### The input ###

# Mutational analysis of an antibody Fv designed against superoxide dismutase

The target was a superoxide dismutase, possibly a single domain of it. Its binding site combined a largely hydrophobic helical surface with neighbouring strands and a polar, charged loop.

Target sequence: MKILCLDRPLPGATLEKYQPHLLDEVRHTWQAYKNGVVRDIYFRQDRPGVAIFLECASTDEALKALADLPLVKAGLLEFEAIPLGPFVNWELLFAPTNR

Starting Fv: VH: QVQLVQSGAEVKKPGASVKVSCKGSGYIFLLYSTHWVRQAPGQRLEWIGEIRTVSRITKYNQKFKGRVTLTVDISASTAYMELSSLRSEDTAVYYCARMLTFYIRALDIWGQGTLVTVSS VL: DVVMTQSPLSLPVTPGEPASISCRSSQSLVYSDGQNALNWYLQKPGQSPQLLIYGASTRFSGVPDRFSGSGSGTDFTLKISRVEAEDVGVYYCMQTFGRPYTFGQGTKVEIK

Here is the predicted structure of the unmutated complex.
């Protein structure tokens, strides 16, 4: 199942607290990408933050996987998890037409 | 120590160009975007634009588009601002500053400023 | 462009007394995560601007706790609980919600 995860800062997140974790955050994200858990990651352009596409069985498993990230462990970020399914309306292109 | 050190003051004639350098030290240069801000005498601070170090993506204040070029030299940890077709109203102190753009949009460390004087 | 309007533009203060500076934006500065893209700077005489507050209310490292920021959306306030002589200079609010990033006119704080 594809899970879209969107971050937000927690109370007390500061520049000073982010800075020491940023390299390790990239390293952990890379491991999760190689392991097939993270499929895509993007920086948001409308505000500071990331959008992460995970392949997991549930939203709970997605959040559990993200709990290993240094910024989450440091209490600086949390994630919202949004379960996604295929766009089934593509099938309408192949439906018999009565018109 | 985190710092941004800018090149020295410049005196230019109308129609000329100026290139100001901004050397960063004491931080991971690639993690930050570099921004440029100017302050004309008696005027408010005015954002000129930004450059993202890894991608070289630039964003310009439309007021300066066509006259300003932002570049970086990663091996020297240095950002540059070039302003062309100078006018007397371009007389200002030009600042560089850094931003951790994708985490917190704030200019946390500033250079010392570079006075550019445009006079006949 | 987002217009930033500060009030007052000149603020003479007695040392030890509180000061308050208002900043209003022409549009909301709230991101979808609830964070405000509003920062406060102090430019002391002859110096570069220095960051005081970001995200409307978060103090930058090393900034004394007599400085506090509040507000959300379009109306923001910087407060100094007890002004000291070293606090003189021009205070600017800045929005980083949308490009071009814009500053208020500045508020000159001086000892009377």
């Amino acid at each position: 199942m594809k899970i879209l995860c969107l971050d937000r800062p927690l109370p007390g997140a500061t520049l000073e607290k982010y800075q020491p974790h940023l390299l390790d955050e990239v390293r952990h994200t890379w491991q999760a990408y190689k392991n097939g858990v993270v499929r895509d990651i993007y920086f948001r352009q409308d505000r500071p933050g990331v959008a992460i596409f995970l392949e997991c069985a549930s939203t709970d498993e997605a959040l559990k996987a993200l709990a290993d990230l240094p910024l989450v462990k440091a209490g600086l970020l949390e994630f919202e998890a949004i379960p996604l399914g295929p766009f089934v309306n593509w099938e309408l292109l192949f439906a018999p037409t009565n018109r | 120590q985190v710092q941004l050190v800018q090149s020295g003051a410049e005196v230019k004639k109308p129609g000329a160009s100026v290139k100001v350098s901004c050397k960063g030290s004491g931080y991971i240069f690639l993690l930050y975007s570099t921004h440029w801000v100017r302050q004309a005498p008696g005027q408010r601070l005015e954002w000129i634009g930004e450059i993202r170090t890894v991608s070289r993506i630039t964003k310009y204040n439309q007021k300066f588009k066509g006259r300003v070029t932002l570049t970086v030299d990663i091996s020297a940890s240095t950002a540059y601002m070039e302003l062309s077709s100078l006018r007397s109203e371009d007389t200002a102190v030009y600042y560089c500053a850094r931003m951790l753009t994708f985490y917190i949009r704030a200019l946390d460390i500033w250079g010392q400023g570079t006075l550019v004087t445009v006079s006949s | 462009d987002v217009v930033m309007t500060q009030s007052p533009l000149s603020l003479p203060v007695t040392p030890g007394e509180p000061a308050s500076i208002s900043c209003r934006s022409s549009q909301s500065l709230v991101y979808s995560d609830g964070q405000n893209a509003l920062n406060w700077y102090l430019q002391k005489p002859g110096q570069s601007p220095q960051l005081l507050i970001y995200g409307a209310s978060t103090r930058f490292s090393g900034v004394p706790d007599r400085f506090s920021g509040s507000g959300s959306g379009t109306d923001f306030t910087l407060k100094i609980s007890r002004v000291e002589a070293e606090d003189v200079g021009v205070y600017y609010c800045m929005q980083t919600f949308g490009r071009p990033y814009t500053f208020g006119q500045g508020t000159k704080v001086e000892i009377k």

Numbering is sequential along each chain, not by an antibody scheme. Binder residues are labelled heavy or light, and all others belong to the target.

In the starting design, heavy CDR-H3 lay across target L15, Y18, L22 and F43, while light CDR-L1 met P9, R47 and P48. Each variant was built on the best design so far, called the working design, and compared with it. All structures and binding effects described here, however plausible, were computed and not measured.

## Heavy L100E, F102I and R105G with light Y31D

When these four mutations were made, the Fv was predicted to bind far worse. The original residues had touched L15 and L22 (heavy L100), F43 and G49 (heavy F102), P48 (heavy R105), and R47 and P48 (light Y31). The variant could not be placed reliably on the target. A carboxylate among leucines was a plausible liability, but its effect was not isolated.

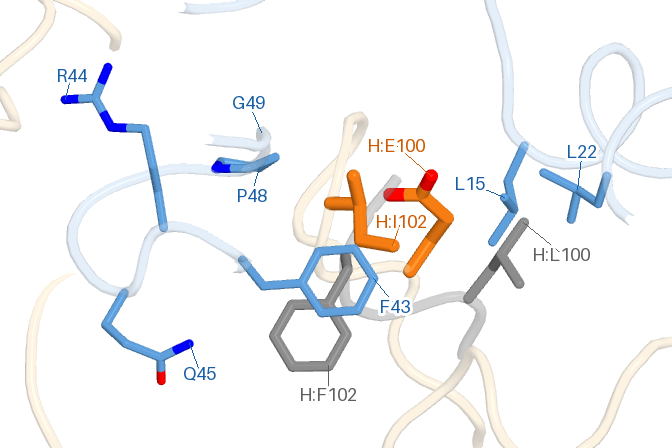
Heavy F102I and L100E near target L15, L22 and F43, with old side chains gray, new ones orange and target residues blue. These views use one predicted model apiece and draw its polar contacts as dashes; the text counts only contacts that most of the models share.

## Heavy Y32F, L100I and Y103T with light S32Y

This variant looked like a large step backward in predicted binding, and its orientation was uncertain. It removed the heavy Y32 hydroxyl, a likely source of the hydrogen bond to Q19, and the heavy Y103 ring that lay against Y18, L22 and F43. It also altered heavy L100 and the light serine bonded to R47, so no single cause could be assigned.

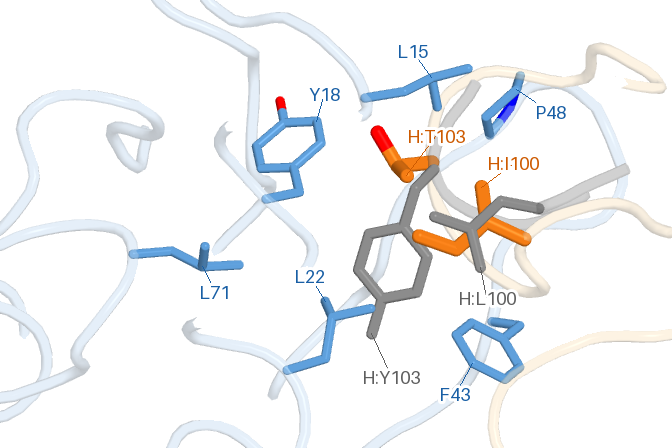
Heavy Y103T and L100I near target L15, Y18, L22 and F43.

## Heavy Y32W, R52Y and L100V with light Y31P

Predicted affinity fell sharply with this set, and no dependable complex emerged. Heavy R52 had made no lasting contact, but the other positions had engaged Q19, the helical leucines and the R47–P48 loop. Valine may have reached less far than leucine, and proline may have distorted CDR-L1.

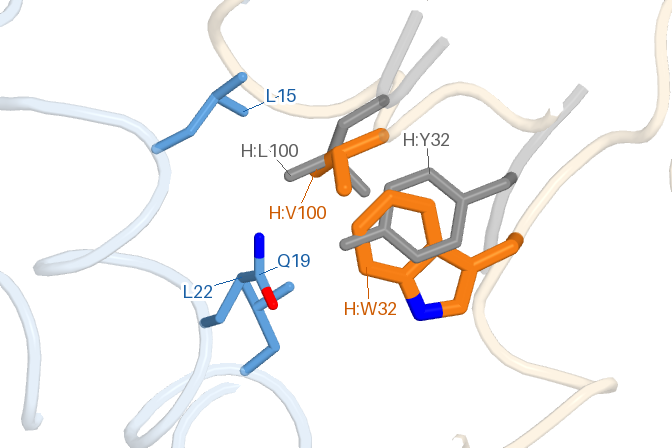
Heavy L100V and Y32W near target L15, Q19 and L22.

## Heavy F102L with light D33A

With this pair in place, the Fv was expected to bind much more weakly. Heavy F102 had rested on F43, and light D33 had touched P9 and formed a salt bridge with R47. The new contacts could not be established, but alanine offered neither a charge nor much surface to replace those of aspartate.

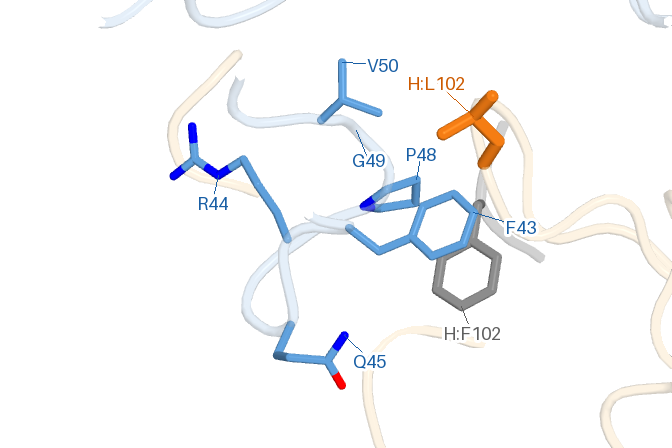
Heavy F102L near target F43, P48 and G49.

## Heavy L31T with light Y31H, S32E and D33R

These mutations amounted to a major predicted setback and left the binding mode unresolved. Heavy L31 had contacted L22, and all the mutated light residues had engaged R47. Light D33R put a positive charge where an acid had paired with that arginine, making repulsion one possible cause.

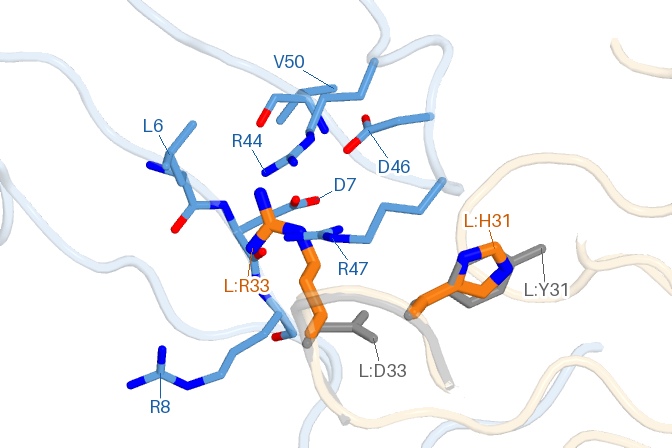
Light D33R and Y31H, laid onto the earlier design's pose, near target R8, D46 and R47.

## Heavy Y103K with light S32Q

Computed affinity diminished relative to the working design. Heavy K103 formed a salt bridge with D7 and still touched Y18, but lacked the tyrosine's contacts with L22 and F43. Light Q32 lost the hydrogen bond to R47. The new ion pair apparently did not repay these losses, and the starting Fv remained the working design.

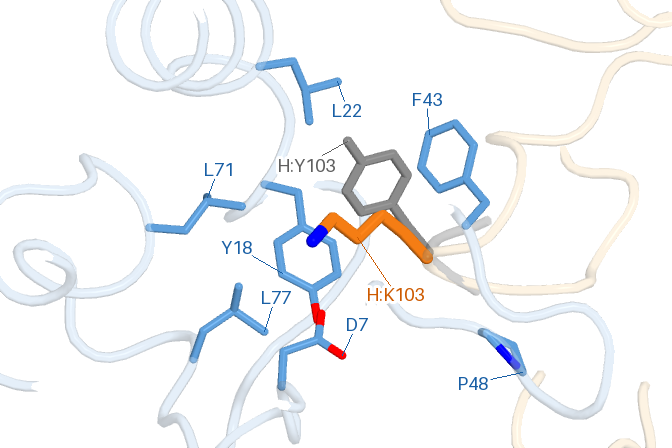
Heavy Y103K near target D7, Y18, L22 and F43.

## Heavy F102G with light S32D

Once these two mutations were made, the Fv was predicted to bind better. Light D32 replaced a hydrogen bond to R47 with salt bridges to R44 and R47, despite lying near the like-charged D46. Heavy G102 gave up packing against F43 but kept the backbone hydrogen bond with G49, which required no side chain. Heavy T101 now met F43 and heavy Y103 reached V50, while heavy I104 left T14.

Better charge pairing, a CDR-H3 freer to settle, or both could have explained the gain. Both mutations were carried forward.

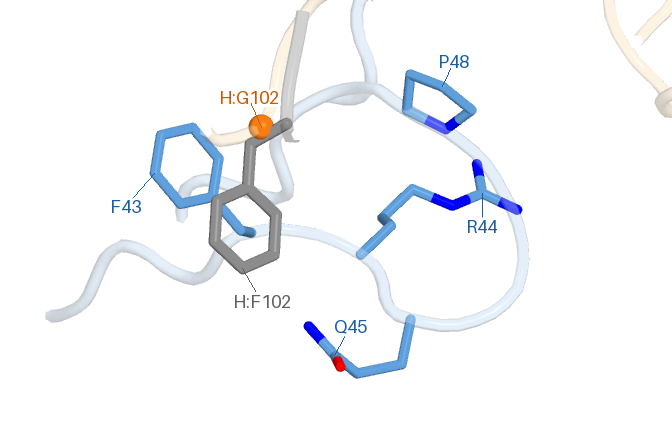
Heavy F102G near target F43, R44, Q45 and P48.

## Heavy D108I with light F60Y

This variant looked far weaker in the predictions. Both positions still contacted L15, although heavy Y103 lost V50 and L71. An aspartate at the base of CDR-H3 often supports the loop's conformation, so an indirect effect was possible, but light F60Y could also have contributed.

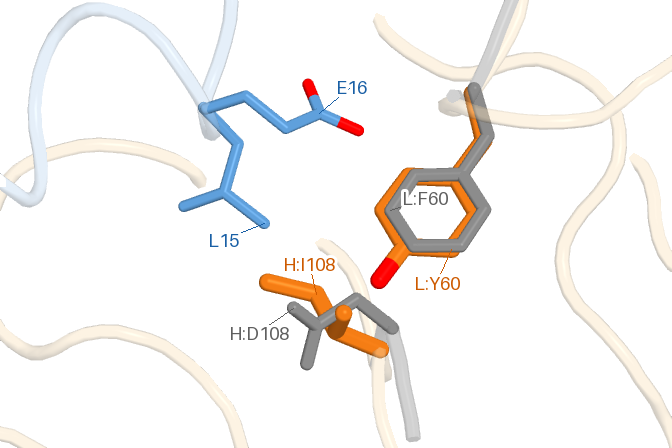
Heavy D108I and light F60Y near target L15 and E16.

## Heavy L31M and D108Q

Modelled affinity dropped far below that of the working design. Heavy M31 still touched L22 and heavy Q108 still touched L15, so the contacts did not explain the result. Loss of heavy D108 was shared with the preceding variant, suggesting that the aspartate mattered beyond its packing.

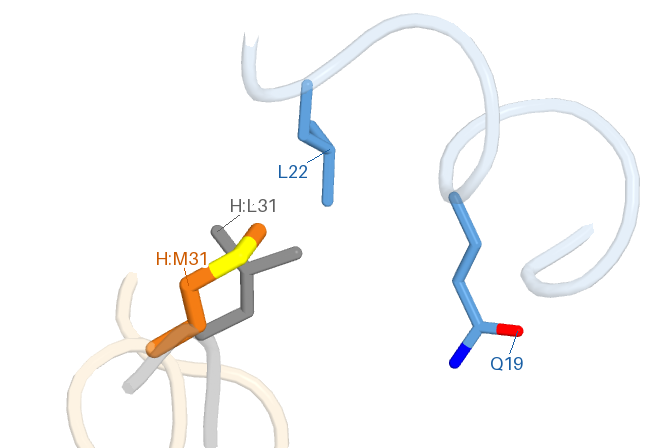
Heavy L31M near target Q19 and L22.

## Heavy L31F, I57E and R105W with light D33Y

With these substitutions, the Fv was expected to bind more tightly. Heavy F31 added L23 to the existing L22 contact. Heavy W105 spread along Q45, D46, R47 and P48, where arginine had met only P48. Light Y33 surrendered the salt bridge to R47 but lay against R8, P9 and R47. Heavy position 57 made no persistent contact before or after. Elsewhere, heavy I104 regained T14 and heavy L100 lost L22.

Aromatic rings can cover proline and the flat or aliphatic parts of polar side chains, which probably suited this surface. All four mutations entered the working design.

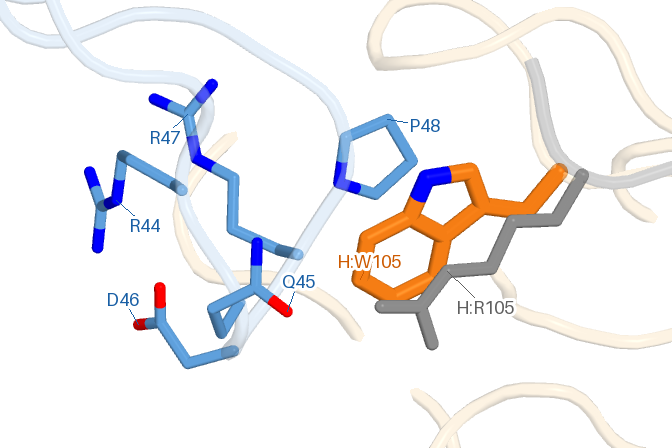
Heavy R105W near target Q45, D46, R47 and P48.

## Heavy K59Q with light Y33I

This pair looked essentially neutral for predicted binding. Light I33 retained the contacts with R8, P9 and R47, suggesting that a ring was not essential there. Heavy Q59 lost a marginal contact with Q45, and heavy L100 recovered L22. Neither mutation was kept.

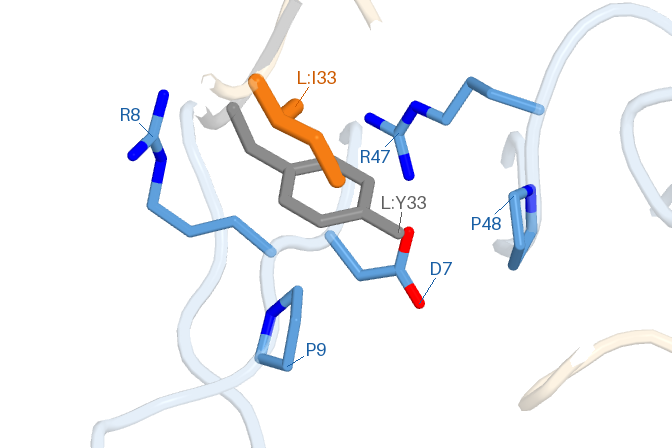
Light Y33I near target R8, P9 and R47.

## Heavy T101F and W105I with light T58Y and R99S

###

### Work instruction:
Reproduce the data above exactly, but only from the line containing "## Heavy L31M and D108Q" through the line containing "## Heavy L31F, I57E and R105W with light D33Y". Omit all pictures.

### Expected answer:
## Heavy L31M and D108Q

Modelled affinity dropped far below that of the working design. Heavy M31 still touched L22 and heavy Q108 still touched L15, so the contacts did not explain the result. Loss of heavy D108 was shared with the preceding variant, suggesting that the aspartate mattered beyond its packing.

Heavy L31M near target Q19 and L22.

## Heavy L31F, I57E and R105W with light D33Y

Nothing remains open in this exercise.